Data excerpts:
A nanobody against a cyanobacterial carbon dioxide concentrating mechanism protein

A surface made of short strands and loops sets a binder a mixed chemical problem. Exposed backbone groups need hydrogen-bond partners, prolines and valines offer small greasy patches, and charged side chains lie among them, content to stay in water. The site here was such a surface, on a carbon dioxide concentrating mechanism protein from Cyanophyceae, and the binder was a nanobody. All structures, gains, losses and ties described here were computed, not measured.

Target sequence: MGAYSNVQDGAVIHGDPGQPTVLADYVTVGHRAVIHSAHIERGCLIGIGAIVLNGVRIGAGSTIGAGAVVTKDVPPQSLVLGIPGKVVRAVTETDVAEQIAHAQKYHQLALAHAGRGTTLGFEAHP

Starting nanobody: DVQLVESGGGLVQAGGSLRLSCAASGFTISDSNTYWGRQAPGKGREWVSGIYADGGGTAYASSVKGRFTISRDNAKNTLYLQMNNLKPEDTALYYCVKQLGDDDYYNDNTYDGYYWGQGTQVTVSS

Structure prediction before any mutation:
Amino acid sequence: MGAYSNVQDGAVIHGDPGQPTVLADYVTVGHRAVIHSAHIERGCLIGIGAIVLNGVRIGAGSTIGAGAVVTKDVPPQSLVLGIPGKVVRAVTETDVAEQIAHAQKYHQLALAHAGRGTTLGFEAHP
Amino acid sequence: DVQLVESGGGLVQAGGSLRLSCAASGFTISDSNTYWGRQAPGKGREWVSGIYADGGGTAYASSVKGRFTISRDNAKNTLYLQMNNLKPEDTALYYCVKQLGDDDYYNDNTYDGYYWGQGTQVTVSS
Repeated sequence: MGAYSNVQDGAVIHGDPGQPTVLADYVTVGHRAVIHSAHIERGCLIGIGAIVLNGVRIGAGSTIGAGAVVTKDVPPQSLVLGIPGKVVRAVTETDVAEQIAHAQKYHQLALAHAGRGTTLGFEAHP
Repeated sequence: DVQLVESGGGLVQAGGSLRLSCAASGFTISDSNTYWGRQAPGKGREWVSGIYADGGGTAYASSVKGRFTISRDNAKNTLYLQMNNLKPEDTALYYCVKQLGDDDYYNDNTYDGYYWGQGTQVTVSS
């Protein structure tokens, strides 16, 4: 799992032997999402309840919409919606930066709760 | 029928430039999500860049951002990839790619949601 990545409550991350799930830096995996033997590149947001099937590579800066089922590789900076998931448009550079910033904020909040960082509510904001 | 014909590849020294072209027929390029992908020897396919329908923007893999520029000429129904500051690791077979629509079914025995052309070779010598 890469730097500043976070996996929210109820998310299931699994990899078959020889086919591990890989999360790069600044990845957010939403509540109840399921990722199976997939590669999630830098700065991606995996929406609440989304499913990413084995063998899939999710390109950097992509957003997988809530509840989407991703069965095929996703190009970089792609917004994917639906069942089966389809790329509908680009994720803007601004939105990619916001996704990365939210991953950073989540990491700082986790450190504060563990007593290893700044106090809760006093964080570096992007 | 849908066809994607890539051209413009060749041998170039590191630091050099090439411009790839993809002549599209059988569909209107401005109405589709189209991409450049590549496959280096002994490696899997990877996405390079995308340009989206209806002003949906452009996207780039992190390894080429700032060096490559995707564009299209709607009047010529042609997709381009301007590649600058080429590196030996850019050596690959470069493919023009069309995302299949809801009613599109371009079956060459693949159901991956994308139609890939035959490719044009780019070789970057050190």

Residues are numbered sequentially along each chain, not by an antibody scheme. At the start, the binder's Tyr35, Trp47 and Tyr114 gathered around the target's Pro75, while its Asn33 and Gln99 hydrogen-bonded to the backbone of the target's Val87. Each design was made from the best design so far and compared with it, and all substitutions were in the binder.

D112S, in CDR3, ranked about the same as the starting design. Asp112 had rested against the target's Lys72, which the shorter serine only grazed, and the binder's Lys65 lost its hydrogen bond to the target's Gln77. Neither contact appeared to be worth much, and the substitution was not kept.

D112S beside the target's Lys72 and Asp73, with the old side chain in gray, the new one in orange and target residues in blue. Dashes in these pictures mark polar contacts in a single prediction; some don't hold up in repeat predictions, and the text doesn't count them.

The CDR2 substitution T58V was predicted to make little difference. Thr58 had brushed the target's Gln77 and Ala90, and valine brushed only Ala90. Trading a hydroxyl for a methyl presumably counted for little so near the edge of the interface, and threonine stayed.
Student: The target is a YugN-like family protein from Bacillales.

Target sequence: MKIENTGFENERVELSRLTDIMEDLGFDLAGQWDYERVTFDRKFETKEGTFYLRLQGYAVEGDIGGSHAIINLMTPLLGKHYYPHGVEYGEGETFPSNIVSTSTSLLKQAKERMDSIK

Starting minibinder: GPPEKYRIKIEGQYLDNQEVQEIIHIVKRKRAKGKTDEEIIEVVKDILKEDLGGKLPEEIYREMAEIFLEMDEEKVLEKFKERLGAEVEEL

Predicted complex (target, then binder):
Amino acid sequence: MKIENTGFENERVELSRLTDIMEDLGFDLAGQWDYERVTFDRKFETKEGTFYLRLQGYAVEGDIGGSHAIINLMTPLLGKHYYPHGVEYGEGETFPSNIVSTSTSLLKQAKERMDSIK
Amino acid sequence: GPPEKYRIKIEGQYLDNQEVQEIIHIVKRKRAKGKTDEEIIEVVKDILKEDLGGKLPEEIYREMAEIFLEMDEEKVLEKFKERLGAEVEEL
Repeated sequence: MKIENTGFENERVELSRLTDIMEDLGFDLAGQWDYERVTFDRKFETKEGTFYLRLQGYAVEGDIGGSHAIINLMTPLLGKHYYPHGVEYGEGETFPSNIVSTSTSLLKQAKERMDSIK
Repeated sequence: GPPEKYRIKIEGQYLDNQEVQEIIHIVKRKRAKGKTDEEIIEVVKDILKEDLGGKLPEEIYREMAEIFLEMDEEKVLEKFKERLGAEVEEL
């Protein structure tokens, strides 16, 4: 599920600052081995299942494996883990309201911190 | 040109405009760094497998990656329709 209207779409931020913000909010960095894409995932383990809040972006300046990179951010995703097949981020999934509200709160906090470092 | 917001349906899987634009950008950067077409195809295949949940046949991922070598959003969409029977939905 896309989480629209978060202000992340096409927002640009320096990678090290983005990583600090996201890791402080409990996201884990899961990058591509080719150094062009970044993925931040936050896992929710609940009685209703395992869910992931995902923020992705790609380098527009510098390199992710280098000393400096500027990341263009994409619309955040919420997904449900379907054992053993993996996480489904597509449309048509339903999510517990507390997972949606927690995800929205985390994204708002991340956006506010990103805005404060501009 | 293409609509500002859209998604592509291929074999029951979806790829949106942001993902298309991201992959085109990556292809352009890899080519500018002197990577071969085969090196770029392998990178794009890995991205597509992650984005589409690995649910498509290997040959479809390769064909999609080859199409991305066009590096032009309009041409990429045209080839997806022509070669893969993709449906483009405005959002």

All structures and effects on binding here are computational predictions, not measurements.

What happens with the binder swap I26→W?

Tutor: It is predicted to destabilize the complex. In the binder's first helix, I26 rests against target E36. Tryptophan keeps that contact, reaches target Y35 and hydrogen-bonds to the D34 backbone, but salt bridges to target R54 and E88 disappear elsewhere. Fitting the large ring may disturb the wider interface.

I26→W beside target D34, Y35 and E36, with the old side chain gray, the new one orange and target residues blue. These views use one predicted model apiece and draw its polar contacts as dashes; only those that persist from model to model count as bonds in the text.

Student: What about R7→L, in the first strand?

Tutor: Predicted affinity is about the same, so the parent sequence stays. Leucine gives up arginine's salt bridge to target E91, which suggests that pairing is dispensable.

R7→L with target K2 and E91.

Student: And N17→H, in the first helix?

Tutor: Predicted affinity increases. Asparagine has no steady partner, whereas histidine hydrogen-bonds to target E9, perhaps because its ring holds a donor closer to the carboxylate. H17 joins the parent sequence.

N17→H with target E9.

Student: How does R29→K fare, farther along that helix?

==

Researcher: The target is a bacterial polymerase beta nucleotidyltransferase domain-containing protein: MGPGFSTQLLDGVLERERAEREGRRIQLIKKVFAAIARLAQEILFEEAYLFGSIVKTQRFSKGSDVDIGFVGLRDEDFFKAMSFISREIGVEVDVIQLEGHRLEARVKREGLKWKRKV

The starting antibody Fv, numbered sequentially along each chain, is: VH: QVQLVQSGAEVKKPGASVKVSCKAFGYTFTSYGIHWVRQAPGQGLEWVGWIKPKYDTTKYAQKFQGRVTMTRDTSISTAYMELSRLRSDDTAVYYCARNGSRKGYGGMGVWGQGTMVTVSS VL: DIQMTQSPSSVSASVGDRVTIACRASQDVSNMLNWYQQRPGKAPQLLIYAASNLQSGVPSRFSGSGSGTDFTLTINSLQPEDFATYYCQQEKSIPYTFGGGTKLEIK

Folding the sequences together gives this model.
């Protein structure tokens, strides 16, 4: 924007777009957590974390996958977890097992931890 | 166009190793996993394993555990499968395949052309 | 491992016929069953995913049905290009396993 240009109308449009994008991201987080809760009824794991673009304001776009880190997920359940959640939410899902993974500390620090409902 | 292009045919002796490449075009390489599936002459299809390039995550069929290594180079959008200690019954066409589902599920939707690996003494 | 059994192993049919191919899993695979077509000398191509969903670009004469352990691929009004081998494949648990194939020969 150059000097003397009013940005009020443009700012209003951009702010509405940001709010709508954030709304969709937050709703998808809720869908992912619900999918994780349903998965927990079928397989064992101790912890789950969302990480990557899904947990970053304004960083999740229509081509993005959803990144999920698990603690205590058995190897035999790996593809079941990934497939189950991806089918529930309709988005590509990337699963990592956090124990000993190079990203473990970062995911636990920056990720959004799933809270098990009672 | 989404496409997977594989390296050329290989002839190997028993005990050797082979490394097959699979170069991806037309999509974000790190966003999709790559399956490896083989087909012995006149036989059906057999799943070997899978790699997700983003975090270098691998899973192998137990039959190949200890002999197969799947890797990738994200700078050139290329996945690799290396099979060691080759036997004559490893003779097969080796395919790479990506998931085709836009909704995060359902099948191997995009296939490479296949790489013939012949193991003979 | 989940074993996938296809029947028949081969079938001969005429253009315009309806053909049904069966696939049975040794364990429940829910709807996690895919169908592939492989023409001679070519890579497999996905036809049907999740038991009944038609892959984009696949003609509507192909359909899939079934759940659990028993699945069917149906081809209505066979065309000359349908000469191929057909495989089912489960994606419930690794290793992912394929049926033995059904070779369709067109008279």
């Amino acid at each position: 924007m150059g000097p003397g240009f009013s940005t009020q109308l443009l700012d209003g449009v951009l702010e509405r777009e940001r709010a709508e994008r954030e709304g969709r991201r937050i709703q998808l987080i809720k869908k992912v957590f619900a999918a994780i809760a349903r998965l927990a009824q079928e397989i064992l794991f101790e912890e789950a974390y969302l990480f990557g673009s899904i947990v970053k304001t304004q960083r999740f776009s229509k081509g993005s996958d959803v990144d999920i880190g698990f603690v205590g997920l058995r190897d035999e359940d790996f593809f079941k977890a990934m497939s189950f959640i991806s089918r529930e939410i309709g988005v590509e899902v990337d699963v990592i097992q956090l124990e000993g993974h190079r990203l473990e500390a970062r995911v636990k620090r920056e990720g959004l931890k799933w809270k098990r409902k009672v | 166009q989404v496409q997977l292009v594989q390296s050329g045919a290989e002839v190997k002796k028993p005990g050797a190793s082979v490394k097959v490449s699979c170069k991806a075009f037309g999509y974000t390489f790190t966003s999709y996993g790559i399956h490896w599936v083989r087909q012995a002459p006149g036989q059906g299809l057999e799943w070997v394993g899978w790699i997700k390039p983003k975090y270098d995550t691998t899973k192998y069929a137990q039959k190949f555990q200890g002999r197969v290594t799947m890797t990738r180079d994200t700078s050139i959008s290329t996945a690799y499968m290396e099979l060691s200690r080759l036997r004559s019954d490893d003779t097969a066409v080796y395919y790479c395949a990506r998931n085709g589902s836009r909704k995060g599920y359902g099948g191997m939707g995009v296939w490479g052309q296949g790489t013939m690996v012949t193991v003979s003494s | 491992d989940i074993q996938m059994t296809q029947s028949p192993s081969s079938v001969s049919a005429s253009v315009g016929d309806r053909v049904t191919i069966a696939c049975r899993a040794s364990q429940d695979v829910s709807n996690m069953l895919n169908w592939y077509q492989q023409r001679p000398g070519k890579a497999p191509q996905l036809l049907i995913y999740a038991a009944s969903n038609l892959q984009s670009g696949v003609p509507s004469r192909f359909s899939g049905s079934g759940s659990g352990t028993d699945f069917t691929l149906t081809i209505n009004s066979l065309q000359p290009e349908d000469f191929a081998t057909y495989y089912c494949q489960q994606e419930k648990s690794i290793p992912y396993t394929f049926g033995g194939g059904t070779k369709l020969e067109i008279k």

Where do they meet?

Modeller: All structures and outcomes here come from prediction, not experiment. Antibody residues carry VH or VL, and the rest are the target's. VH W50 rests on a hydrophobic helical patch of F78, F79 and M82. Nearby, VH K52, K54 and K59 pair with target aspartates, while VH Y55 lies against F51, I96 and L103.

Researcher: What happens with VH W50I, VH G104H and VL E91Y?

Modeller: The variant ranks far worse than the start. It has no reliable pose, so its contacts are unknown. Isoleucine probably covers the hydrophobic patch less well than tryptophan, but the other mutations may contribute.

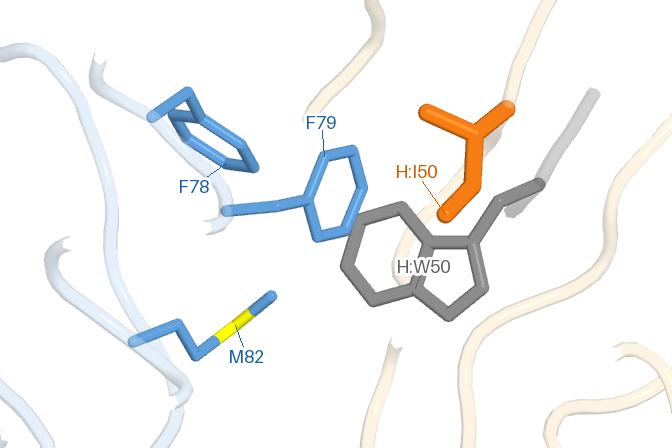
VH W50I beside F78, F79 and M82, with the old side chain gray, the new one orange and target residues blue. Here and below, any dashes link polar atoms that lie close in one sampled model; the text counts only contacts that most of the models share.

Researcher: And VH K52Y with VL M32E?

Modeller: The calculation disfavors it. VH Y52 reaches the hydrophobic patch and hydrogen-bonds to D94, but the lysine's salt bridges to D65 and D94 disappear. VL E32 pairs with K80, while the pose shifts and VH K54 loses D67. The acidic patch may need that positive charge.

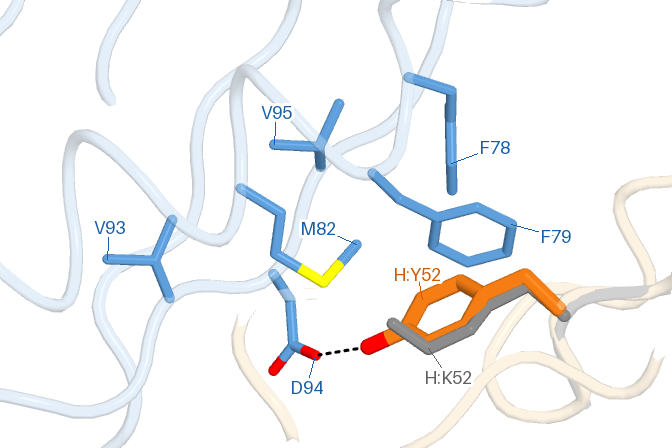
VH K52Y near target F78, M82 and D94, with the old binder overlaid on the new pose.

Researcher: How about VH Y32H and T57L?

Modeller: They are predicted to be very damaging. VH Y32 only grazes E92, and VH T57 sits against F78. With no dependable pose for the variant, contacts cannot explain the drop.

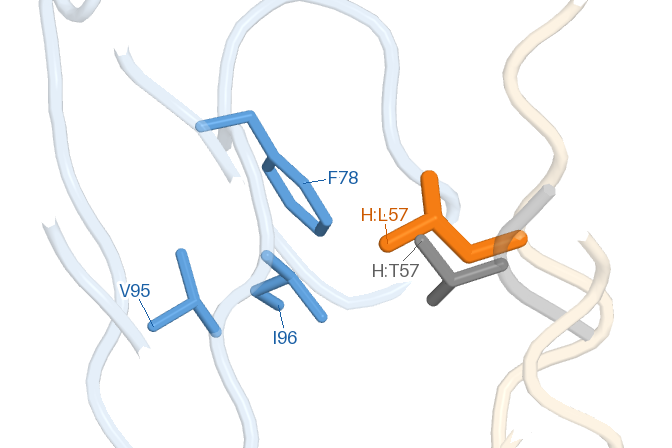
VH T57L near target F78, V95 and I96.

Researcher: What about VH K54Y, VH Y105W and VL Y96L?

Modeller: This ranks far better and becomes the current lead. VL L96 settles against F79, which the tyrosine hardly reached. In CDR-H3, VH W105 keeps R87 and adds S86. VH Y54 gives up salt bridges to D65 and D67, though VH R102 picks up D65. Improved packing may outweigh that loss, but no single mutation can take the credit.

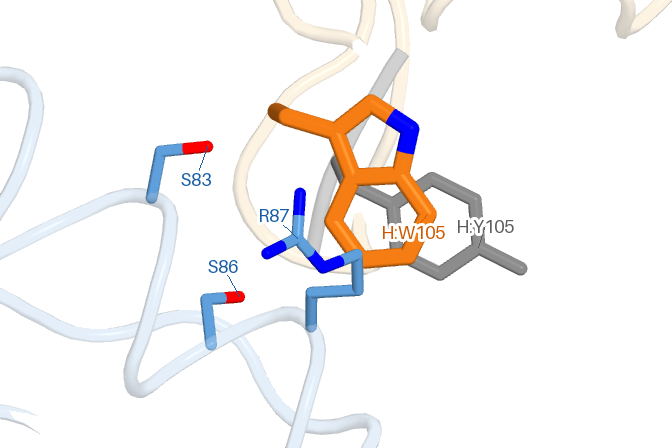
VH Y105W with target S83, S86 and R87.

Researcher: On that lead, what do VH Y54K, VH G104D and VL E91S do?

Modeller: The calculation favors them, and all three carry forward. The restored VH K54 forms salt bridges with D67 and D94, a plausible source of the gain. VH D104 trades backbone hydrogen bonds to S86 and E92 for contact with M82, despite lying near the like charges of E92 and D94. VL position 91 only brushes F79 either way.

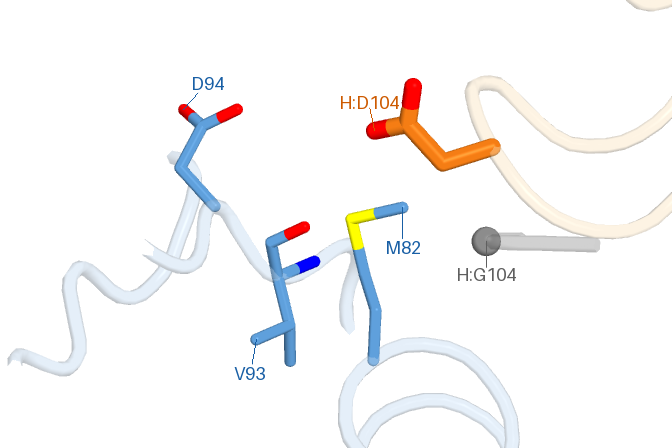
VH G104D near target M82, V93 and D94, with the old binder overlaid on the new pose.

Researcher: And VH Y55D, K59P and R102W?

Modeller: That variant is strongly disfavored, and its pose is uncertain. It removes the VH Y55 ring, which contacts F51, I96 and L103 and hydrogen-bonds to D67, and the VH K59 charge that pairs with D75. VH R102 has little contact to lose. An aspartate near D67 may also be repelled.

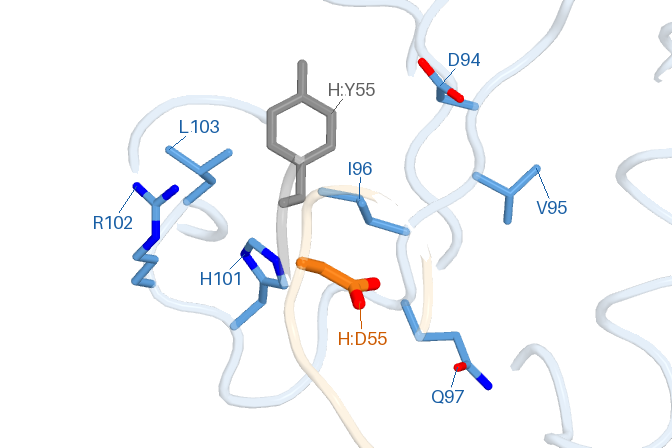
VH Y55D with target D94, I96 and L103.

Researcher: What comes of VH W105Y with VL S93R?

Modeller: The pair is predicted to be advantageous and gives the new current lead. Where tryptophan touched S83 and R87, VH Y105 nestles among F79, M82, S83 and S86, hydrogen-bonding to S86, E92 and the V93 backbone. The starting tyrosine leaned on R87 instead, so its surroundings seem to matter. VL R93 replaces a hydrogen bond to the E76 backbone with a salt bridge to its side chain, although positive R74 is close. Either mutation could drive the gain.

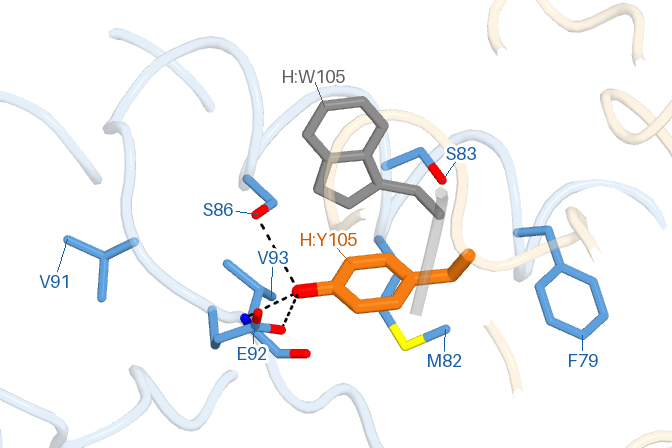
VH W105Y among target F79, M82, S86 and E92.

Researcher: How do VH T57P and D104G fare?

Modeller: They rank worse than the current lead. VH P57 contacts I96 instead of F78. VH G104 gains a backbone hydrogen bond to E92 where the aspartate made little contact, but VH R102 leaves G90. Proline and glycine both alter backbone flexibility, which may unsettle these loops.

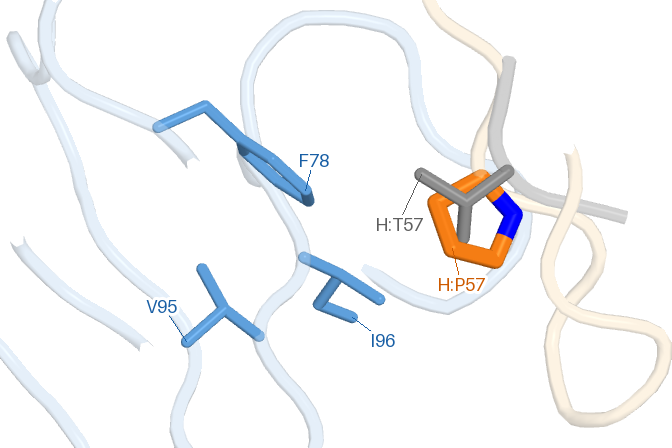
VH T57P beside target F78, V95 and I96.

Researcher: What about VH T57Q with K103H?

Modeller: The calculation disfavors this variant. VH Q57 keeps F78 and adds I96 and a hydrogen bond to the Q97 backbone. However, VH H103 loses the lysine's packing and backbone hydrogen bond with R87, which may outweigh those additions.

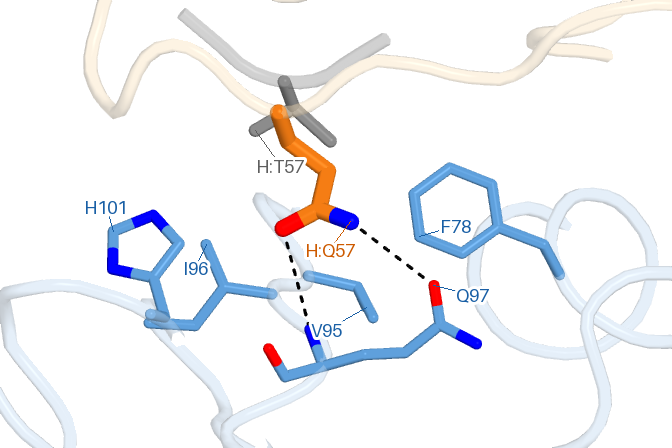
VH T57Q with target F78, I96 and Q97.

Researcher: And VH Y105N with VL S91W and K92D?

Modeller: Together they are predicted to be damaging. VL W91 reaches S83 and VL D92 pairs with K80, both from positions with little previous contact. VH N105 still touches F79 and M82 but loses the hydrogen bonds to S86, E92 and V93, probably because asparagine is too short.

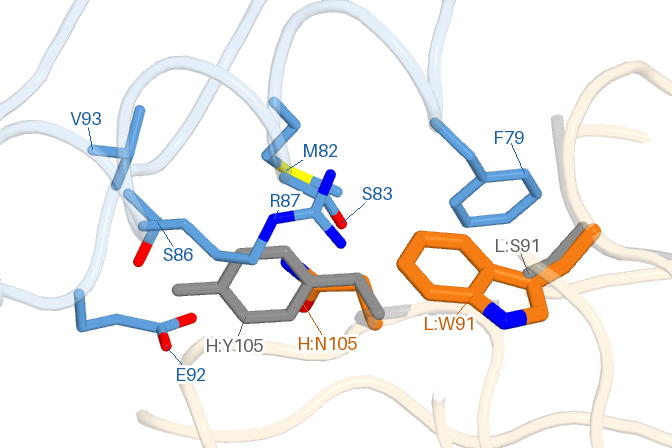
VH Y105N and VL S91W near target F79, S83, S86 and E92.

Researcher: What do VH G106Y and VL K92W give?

◆ **ACTIVITY**: Whichever lines of the data include the word "current", pull them out.

◆ **TASK ANSWER**:
Modeller: This ranks far better and becomes the current lead. VL L96 settles against F79, which the tyrosine hardly reached. In CDR-H3, VH W105 keeps R87 and adds S86. VH Y54 gives up salt bridges to D65 and D67, though VH R102 picks up D65. Improved packing may outweigh that loss, but no single mutation can take the credit.
Modeller: The pair is predicted to be advantageous and gives the new current lead. Where tryptophan touched S83 and R87, VH Y105 nestles among F79, M82, S83 and S86, hydrogen-bonding to S86, E92 and the V93 backbone. The starting tyrosine leaned on R87 instead, so its surroundings seem to matter. VL R93 replaces a hydrogen bond to the E76 backbone with a salt bridge to its side chain, although positive R74 is close. Either mutation could drive the gain.
Modeller: They rank worse than the current lead. VH P57 contacts I96 instead of F78. VH G104 gains a backbone hydrogen bond to E92 where the aspartate made little contact, but VH R102 leaves G90. Proline and glycine both alter backbone flexibility, which may unsettle these loops.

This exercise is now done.